Savoury kasha iz topora is on Cococo’s tasting menu but wittily and dramatically elevated with green buckwheat and porcini mushrooms. It is usually eaten with a small wooden paddle which Grishechkin presents topped with an edible squid ink butter which the diner stirs into the kasha giving it earthy, complex umami depth.
Roast buckwheat is also used as a garnish on dishes to add vibrancy and contrast of texture and even in ice-cream to accompany apple pie.
A small tree with orange berries that grows wild abundantly in Russian forests . Its’ unusual semi bitter, tangy flavour is between orange zest, apricots, mango and honeysuckle. Grishechkin says its intense and unique flavour "defined my childhood”. Grishechkin drank it as mors, a drink made by mixing pureed berries with a sweet berry stock or as a jam with blinis or in a jelly.
“I couldn’t offer a tasting menu without sea buckthorn which is so irrefutably Russian” laughs Grishechkin who serves mors as an appetite whetting shot with house made kombucha to commence the chef’s table menu.

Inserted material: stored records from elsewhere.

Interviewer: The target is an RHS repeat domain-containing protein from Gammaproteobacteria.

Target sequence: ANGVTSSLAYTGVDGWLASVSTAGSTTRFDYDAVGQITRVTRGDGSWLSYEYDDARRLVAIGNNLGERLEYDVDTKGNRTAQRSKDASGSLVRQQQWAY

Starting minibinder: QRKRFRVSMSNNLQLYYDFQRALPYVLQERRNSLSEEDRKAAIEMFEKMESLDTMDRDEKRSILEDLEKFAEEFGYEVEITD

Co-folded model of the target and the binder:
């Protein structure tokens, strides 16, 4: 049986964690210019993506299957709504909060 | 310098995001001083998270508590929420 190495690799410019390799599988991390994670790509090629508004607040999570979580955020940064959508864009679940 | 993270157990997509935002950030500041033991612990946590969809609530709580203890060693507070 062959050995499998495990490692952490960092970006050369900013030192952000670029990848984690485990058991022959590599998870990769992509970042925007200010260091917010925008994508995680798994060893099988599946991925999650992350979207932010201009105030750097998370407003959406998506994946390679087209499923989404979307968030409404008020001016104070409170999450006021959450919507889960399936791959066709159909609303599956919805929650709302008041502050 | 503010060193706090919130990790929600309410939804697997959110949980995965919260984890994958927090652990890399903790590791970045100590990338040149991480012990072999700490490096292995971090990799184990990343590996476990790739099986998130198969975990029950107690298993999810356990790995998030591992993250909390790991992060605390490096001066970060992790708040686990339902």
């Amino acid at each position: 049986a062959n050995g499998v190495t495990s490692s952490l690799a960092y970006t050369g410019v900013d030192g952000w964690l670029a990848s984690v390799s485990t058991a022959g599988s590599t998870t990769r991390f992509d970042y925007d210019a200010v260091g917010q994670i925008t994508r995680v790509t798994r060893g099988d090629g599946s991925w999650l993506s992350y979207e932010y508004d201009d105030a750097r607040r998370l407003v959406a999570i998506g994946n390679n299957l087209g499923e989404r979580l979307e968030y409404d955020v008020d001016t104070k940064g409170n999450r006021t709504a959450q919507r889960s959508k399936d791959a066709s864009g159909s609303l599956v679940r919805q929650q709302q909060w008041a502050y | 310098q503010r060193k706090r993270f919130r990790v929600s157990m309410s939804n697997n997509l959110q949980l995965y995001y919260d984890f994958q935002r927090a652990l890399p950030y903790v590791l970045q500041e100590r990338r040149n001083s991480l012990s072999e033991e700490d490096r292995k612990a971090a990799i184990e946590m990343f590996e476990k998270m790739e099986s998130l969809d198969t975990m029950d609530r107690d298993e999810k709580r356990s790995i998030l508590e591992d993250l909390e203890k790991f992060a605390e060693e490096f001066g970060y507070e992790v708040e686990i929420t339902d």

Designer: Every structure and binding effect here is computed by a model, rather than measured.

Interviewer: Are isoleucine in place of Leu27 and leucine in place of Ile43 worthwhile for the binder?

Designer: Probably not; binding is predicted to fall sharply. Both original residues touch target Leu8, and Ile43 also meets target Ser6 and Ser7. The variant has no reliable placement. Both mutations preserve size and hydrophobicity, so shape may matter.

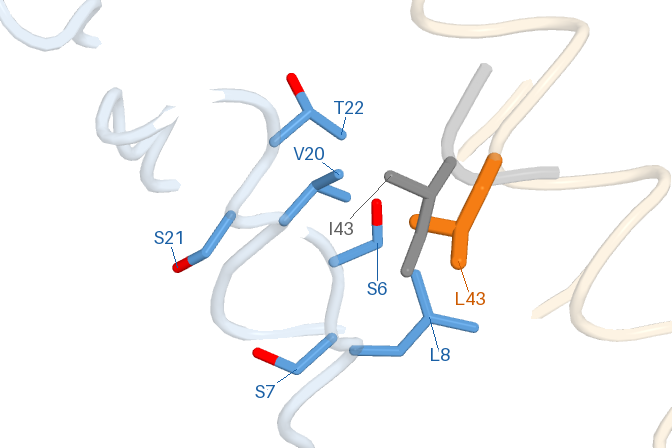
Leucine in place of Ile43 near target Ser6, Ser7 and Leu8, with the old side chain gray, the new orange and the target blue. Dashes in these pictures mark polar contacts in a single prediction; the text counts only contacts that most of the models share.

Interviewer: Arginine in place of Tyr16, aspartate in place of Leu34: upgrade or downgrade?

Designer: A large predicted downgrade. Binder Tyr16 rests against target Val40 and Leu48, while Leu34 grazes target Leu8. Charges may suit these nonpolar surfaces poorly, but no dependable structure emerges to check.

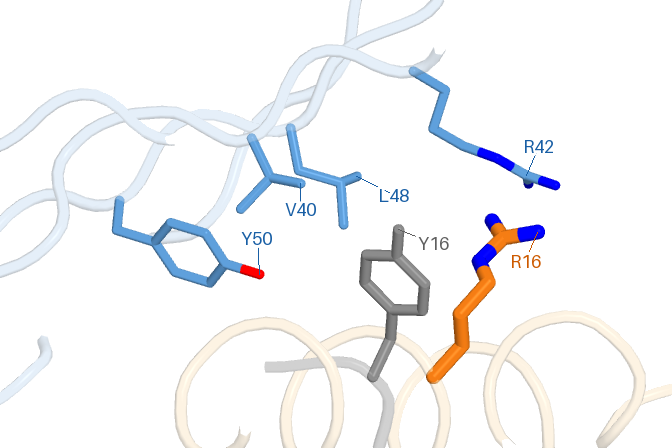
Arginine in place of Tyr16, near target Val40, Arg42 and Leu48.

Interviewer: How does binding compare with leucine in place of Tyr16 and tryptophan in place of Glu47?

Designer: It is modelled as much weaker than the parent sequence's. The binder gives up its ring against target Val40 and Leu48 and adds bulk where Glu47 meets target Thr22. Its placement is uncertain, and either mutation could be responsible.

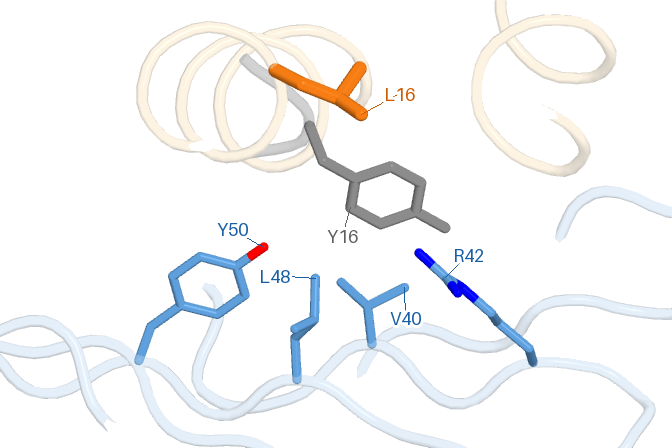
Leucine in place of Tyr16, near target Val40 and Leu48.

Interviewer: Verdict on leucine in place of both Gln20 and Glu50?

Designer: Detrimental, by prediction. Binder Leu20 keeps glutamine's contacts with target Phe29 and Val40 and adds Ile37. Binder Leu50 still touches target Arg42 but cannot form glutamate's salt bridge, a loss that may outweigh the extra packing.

Hulibut-perch, leek, fennel jelly and sea-flavoured foam
Probably the fish most prevalent in Russian cuisine and often salted and pickled, or served at celebratory feasts as herring “under a fur coat”. The fur coat references the layers of boiled and grated beetroot, carrots, potatoes and eggs, raw onion and mayo.
To be provocative and confound expectations Grishechkin’s take on “under a fur coat” at CoCoCo replaces the herring with Baltic crab. Grishechkin exlains that he wants to “liberate herring from conventional recipes and let its true flavour sing”. He serves salted herring maki sushi style with sprouts and red caviar and a “tartlet” with bone marrow, pickled vegetables and herring “caviar”.
Creme brulee Cameo
Baked milk, which tastes and looks caramelised, brown almost to the point of toasted is Grishechkin’s absolute favourite childhood dish.
He calls he would eat it like a porridge with Borodinsky bread. With caraway, his chef’s table menu has a more sophisticated “Guriev porridge” made with tapioca too and served with homemade cherry jam.